→ **Aim of the exercise**: Take the entries below and print, exactly, the stretch from the line containing "Residues are numbered" through the line containing "## Variant 1: G106M", both included.

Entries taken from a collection
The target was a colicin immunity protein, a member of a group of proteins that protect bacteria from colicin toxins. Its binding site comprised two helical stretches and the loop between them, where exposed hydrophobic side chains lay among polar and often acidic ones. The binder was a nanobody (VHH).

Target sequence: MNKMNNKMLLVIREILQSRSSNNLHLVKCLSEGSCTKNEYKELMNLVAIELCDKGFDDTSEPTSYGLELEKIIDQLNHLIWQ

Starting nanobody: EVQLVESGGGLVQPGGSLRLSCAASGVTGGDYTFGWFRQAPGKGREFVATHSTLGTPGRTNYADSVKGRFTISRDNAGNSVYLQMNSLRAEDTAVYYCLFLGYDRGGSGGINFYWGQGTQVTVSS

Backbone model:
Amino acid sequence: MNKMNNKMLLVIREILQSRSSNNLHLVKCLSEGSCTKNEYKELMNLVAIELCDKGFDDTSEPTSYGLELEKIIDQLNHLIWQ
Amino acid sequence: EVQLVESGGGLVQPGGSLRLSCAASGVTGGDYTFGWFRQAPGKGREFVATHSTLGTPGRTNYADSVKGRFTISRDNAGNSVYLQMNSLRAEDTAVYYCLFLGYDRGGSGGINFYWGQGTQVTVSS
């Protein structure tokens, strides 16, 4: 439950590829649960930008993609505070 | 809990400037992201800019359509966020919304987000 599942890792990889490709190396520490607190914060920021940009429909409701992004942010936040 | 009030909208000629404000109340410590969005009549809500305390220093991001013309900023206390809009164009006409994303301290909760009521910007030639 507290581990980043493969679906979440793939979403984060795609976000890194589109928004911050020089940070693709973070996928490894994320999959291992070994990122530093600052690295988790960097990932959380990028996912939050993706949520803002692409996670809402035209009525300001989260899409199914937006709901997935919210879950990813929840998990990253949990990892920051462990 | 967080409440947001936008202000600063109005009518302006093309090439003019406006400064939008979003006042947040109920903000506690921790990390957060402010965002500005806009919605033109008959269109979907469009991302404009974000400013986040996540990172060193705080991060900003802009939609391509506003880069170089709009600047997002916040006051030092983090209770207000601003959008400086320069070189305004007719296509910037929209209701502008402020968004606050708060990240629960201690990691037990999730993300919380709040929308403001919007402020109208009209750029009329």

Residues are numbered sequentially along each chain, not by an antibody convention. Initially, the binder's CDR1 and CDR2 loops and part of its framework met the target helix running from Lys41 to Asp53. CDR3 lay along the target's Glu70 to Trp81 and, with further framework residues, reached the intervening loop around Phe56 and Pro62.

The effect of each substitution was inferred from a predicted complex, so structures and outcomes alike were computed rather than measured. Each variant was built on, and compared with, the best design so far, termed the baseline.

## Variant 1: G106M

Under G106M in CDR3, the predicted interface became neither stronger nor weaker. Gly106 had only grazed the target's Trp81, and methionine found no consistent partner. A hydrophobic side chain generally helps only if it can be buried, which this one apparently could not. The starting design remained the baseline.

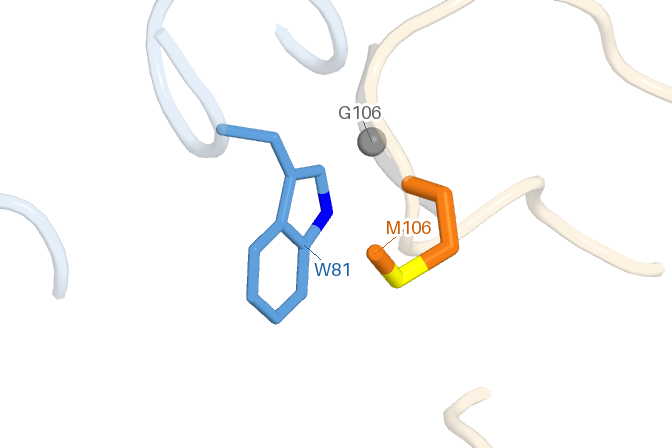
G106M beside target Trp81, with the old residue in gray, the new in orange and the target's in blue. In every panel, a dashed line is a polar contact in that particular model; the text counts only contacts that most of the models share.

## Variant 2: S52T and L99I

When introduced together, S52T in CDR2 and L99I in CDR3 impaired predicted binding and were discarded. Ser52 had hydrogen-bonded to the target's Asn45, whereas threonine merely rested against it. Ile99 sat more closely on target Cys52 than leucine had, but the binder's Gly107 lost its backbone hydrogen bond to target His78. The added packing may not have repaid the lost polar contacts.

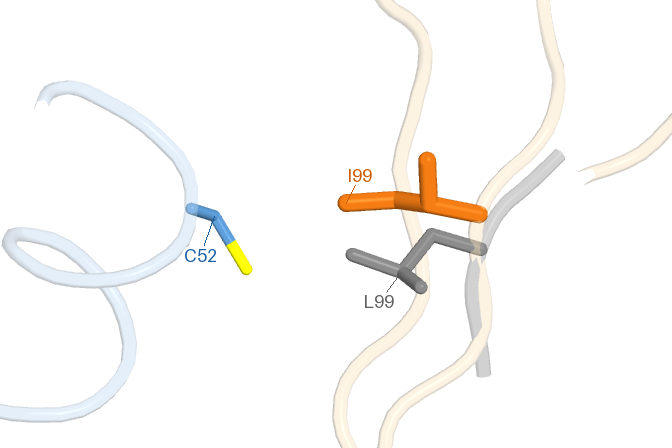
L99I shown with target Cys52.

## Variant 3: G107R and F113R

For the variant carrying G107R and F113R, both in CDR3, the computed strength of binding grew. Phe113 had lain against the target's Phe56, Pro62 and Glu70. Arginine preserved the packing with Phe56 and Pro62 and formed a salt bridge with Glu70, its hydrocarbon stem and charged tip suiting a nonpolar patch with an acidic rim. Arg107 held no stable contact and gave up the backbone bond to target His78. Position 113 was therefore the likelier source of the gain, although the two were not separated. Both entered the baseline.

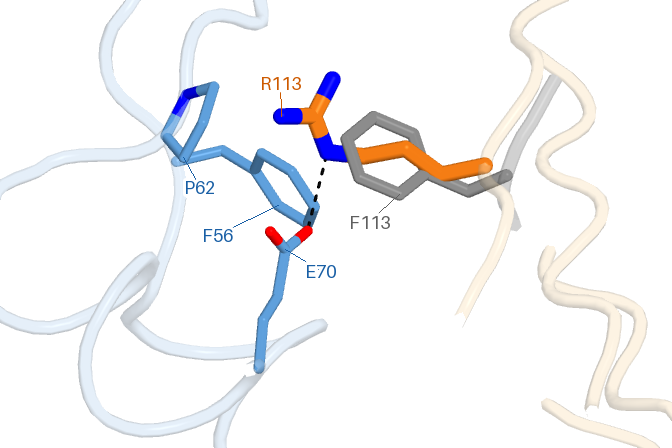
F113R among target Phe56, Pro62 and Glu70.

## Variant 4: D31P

→ **Response for this exercise**:
Residues are numbered sequentially along each chain, not by an antibody convention. Initially, the binder's CDR1 and CDR2 loops and part of its framework met the target helix running from Lys41 to Asp53. CDR3 lay along the target's Glu70 to Trp81 and, with further framework residues, reached the intervening loop around Phe56 and Pro62.

The effect of each substitution was inferred from a predicted complex, so structures and outcomes alike were computed rather than measured. Each variant was built on, and compared with, the best design so far, termed the baseline.

## Variant 1: G106M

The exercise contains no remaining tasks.